*** Task inputs

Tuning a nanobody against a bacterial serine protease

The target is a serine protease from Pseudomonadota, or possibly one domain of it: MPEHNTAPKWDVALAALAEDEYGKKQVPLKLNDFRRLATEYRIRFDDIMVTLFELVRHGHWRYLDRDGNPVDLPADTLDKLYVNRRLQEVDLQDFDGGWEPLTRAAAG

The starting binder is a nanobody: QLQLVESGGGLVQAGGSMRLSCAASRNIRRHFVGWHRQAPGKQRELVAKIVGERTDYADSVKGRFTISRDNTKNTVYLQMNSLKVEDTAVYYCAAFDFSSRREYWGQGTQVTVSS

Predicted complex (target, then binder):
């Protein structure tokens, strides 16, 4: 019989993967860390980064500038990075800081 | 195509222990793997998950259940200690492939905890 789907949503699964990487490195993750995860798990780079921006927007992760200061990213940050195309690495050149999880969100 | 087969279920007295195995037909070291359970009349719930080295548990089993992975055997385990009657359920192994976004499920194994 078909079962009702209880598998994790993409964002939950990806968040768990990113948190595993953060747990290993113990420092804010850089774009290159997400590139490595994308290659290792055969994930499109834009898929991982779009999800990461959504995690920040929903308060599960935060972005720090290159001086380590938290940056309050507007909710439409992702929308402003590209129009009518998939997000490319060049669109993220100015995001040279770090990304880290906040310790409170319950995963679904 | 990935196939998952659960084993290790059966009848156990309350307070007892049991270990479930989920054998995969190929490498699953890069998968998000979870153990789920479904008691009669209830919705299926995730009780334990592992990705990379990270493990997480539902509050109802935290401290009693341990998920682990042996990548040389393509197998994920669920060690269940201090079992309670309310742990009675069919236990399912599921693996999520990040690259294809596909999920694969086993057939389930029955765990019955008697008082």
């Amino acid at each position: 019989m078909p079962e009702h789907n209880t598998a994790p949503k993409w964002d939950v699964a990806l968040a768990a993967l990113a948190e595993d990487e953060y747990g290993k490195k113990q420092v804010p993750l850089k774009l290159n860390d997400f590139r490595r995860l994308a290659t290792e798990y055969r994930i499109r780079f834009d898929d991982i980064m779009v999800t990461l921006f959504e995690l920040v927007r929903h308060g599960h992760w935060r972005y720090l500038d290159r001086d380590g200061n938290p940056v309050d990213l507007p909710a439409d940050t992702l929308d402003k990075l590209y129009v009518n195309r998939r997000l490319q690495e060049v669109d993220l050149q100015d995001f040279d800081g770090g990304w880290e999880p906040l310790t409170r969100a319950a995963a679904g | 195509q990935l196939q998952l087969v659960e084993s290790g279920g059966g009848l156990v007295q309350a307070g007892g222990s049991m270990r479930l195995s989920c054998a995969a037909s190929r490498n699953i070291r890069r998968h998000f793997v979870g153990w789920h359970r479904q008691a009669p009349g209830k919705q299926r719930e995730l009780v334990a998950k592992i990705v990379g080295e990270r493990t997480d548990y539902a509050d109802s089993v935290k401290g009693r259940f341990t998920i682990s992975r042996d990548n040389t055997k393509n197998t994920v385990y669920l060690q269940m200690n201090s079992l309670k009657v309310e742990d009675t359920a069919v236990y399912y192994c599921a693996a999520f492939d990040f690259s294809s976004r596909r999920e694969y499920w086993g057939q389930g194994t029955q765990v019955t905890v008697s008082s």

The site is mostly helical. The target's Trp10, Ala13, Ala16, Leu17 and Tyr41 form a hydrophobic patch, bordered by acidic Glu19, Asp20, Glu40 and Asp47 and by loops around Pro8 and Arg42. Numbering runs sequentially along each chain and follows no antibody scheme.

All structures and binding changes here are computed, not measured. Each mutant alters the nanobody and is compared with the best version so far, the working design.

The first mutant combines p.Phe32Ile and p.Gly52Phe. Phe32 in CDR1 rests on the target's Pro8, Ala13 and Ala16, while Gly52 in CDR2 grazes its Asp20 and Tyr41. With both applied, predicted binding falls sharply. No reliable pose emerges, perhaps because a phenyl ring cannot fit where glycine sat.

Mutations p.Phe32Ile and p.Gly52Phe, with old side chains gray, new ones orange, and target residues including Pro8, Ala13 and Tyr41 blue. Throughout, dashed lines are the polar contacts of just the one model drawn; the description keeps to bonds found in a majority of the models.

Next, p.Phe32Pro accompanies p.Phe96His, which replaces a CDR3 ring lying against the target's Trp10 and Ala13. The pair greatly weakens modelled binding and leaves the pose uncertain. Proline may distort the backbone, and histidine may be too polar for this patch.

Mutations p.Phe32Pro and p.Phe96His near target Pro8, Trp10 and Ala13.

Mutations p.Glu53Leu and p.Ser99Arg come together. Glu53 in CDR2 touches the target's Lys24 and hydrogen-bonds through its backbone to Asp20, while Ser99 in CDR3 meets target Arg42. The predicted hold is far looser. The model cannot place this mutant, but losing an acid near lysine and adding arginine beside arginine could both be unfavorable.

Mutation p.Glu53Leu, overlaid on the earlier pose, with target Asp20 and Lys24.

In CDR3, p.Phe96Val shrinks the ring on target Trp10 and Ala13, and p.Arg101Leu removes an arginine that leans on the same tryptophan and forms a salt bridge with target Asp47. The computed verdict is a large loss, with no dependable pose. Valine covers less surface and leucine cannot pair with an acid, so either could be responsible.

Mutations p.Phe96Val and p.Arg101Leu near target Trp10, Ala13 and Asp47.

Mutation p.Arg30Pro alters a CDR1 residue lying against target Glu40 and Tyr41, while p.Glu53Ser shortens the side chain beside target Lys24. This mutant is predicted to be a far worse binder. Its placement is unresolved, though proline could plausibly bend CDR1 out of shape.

******

Precisely reproduce the lines of the entries, beginning at the first and ending at the one containing "Predicted complex (target, then". Add nothing.

Tuning a nanobody against a bacterial serine protease

The target is a serine protease from Pseudomonadota, or possibly one domain of it: MPEHNTAPKWDVALAALAEDEYGKKQVPLKLNDFRRLATEYRIRFDDIMVTLFELVRHGHWRYLDRDGNPVDLPADTLDKLYVNRRLQEVDLQDFDGGWEPLTRAAAG

The starting binder is a nanobody: QLQLVESGGGLVQAGGSMRLSCAASRNIRRHFVGWHRQAPGKQRELVAKIVGERTDYADSVKGRFTISRDNTKNTVYLQMNSLKVEDTAVYYCAAFDFSSRREYWGQGTQVTVSS

Predicted complex (target, then binder):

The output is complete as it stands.